帝國主義的侵略與教會也發生了關係。有些歐洲政府在本國把一些教士驅逐出境,卻在中國竭力保護他們──骨子裡是為了自己的利益。中國法官處理教友案件時,常怕傳教士的干預,因為他們有不平等條約及治外法權作護身符。
(一)宗徒們一到羅馬,立刻就設置了本地主教。天主教在中國歷經三個世紀,全體五十餘主教仍然清一色都是外國人。天主教在中國人眼中成了外國進口貨色,又常與外國政治利益發生關係,難道這是中國人的錯?必須盡速讓中國人作主教。
(二)教會初期只有教區,沒有修會,讓位比較容易。現在請傳教修會讓位就困難多了。
(三)教會初期傳教工作有特殊的機動性。他們短暫停留後,馬上轉往下一站。
(四)有一本傳教士寫的「傳教的方法」書中,很刻薄地控訴了中國人的殘暴。他們卻忘記了羅馬鬥獸場的殘酷遊戲。

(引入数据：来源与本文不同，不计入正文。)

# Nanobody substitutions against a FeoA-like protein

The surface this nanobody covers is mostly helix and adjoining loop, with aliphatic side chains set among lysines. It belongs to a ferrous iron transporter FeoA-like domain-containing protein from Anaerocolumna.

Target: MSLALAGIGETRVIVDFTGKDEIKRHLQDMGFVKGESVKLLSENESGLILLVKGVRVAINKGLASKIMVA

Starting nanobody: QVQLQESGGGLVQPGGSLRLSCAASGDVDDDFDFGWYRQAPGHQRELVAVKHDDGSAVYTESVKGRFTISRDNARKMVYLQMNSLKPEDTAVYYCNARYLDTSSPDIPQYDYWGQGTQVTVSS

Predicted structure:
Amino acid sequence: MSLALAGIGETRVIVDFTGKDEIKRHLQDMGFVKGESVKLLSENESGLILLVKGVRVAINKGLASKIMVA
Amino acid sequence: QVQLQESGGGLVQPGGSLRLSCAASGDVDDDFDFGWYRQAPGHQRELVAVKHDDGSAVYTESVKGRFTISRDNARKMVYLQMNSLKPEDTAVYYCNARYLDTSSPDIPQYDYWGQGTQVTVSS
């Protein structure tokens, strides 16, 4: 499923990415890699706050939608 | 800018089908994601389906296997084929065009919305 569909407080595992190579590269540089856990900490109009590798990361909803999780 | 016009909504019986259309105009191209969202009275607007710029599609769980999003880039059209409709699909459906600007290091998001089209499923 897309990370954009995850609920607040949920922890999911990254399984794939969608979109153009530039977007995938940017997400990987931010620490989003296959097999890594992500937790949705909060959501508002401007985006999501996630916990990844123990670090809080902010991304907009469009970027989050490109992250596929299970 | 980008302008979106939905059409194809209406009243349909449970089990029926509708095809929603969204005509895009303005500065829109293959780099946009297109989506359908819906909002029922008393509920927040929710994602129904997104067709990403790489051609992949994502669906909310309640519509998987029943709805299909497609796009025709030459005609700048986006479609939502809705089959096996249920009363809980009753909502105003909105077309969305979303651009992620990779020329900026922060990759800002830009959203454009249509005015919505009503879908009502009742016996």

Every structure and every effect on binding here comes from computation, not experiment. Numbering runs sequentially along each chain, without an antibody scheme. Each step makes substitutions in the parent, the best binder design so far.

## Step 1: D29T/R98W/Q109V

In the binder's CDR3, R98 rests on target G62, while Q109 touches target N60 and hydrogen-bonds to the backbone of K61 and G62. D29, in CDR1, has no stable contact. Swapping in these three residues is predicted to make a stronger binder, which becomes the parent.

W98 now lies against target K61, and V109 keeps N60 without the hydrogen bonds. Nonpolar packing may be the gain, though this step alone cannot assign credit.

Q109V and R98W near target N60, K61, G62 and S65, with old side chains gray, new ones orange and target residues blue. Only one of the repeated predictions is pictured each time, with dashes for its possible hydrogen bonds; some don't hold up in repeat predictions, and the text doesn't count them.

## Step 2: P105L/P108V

我願這本書立刻禁止流傳。傳教士來華,不是為揭發中國人民的缺點,而要愛護他們,才能獲得人靈。
(五)在香港有人對我說,連中國神父也願享受特權而不願改變現狀;他們職位雖低,只要待遇好也就滿足了。但教會卻應從至公性去看事。
(六)雷鳴遠和湯作霖兩位神父的某些傳教方法以及為中國主教催生的主張遭到不少指責。其實,法國教士邵理(Joly)早就有過這樣主張,同時「夫至大」已凌駕私人觀點而有其完整的價值。

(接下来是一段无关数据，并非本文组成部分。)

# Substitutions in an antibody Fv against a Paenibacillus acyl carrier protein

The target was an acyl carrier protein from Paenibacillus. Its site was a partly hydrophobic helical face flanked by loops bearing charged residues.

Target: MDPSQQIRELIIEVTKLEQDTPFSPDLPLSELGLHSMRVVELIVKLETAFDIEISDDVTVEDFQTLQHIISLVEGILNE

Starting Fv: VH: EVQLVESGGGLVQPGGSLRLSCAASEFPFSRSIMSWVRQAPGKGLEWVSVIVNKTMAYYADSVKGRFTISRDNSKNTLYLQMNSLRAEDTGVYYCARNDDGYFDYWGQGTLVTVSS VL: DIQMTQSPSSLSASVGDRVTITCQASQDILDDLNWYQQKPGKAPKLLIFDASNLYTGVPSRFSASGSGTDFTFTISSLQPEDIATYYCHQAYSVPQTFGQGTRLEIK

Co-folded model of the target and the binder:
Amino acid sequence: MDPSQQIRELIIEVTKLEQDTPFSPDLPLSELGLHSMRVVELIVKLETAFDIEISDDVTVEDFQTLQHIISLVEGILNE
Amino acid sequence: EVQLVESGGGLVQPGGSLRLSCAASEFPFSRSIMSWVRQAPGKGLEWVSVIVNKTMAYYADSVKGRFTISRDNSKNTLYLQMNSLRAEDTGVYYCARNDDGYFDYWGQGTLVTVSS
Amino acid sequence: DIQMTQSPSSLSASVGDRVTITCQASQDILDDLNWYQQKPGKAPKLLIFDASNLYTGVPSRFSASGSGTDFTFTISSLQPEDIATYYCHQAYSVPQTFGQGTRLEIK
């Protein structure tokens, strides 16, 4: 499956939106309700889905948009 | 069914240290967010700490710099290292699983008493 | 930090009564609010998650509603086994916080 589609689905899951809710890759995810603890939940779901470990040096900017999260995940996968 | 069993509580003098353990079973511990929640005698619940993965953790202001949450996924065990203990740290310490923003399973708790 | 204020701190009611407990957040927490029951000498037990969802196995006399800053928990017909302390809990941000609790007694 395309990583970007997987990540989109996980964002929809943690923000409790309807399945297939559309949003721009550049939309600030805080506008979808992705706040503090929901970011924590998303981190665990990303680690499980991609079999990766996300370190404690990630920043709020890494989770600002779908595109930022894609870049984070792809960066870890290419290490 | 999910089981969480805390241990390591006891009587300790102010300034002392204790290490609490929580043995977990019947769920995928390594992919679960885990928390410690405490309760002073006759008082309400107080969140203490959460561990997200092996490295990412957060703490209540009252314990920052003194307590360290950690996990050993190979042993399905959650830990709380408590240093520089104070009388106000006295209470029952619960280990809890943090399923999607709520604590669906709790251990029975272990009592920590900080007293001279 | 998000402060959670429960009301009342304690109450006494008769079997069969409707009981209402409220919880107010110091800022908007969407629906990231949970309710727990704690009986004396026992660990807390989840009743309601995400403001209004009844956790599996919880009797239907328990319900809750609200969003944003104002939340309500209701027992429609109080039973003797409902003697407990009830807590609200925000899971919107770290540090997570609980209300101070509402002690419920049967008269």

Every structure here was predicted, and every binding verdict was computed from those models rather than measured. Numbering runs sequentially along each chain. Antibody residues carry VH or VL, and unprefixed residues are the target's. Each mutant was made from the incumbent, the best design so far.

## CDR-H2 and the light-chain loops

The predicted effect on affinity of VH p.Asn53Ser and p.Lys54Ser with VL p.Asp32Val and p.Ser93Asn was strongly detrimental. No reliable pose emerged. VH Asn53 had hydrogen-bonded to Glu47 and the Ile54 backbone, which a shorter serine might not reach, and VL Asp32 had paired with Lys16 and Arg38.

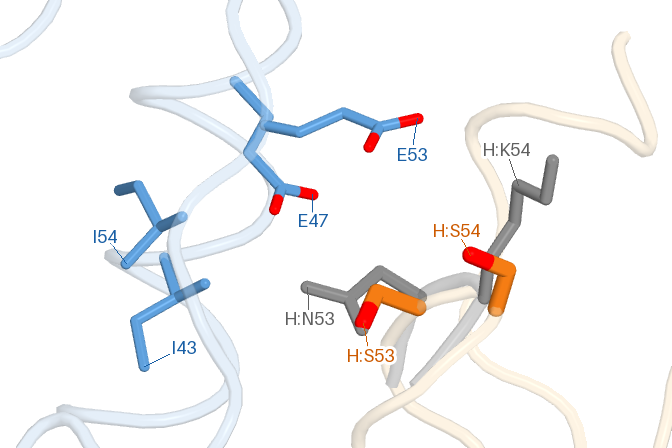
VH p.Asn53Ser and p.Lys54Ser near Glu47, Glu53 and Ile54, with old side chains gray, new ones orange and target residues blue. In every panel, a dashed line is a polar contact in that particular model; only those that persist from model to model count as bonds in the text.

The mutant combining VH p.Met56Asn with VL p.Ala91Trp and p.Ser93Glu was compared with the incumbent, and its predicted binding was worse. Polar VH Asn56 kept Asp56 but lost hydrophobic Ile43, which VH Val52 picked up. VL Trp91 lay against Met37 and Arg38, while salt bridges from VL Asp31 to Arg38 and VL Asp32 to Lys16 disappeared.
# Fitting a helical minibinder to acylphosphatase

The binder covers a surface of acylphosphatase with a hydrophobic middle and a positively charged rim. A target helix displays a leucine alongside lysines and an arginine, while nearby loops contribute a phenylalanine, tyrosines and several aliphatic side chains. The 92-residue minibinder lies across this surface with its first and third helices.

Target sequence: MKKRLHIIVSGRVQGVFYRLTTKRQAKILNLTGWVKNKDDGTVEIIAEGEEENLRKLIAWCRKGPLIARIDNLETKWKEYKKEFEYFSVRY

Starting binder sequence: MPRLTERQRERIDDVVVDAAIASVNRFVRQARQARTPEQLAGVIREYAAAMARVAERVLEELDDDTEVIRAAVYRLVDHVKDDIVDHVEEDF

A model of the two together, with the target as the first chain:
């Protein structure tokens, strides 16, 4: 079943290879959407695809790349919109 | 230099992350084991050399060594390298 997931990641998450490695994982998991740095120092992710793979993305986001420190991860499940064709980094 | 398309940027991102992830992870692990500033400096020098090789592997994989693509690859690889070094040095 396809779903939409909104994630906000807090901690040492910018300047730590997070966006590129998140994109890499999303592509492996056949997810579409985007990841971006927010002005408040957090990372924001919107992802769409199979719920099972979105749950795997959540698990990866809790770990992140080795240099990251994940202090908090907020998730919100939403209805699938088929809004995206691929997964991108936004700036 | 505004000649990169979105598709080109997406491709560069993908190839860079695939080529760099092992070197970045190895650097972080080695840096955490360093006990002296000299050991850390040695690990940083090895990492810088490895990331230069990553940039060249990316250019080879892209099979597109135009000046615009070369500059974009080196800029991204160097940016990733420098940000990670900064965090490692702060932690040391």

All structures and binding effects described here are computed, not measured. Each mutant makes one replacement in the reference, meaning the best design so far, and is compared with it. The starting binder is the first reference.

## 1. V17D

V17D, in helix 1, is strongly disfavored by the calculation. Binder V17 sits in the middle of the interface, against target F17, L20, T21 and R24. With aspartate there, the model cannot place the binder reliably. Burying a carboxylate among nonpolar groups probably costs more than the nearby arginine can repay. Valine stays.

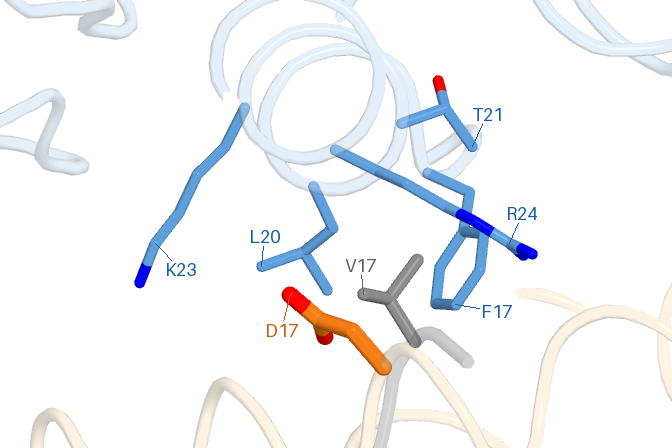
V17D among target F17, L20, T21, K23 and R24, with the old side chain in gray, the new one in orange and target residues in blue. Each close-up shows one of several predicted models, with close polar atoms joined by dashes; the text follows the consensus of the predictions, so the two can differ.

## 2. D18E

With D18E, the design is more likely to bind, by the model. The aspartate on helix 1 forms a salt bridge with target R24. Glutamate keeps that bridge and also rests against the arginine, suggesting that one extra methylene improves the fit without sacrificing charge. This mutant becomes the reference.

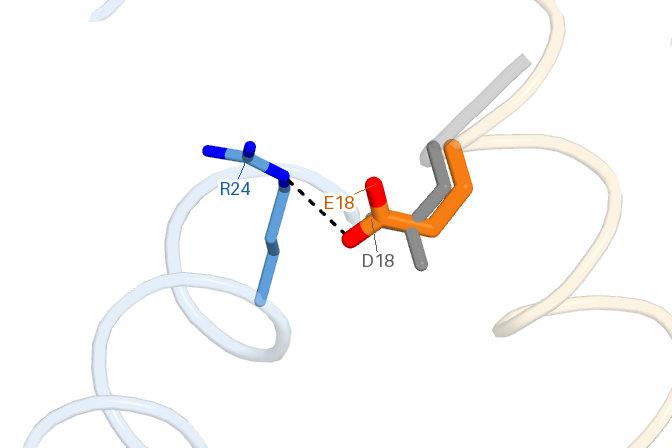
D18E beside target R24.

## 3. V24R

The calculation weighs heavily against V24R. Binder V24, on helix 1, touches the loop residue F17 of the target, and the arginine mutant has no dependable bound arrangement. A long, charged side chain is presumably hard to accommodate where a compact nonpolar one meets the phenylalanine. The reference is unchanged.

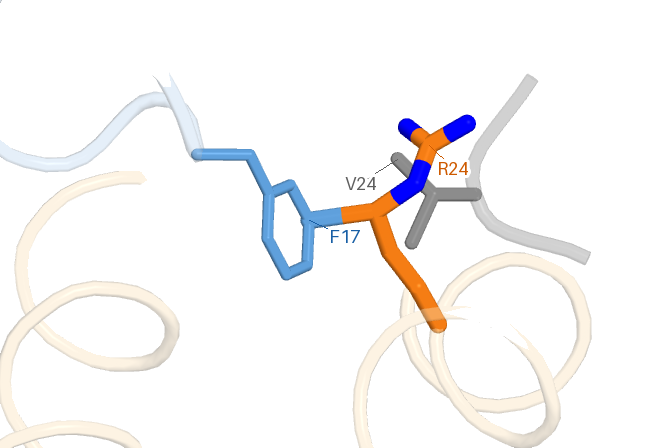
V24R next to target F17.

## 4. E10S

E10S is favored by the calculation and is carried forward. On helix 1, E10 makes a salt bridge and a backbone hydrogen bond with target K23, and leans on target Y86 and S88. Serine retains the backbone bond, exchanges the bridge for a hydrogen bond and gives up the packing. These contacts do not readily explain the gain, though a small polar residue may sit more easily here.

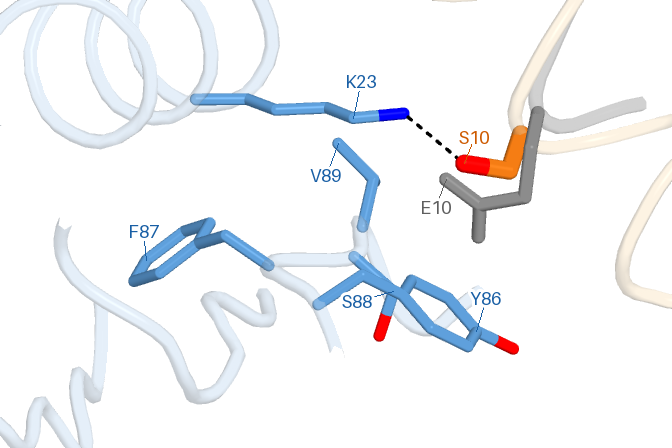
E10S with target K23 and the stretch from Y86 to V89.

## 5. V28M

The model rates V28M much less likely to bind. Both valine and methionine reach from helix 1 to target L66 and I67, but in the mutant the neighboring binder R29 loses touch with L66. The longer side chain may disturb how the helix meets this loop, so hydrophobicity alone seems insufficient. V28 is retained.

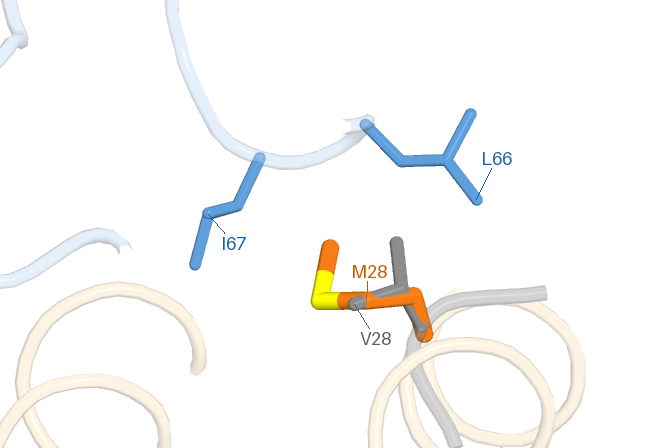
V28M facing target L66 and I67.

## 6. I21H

(七)在基督眼中,沒有種族優劣問題,只有靈魂的存在,每個靈魂都是祂寶血所贖,都一樣珍貴。教會享有的治外法權,很傷害中國人的自尊心。我們來華非為組織外國機構,而是來建立本地教會。
(八)香港的嘉神父對我說:「基督教的教義雖不統一,但宣傳卻是一致的。我們的教義雖統一,但宣傳卻很分歧。」
一九二二年聖誕前夕我到達上海──此處的確是個了不起的國際都市。我作了法國耶穌會的貴賓,可敬的姚主教熱誠地招待了我。我參觀了震旦大學和徐家匯的種種事業,它們座落在利瑪竇時代皈依的徐光啟之墓的周圍,令人印象深刻。
我應傑出教友陸伯鴻之邀,在他創辦的安老院舉行彌撒,並為三十三位老人付洗──憑我鄉間牧靈經驗,這些經文仍能背誦。這群聾、瞎和殘廢的老人,透過洗禮正式加入了「戰爭」的教會,不久便是「凱旋」教會的成員。
我祝福了三百來位老人,也向為老人服務的安貧小姊妹會致意,告訴修女們,這些老人就是教會的財富。
十二月廿九日晚抵達了北京,受到多位神職和義法使館代表的歡迎。我和兩國的公使保持著良好的交往,但常保有教會的自由與地位,也告訴他們,我來是為傳播福音。他二人向我表示保教權將會自動撤消,但時候還沒有到,因為目前中國時局不穩。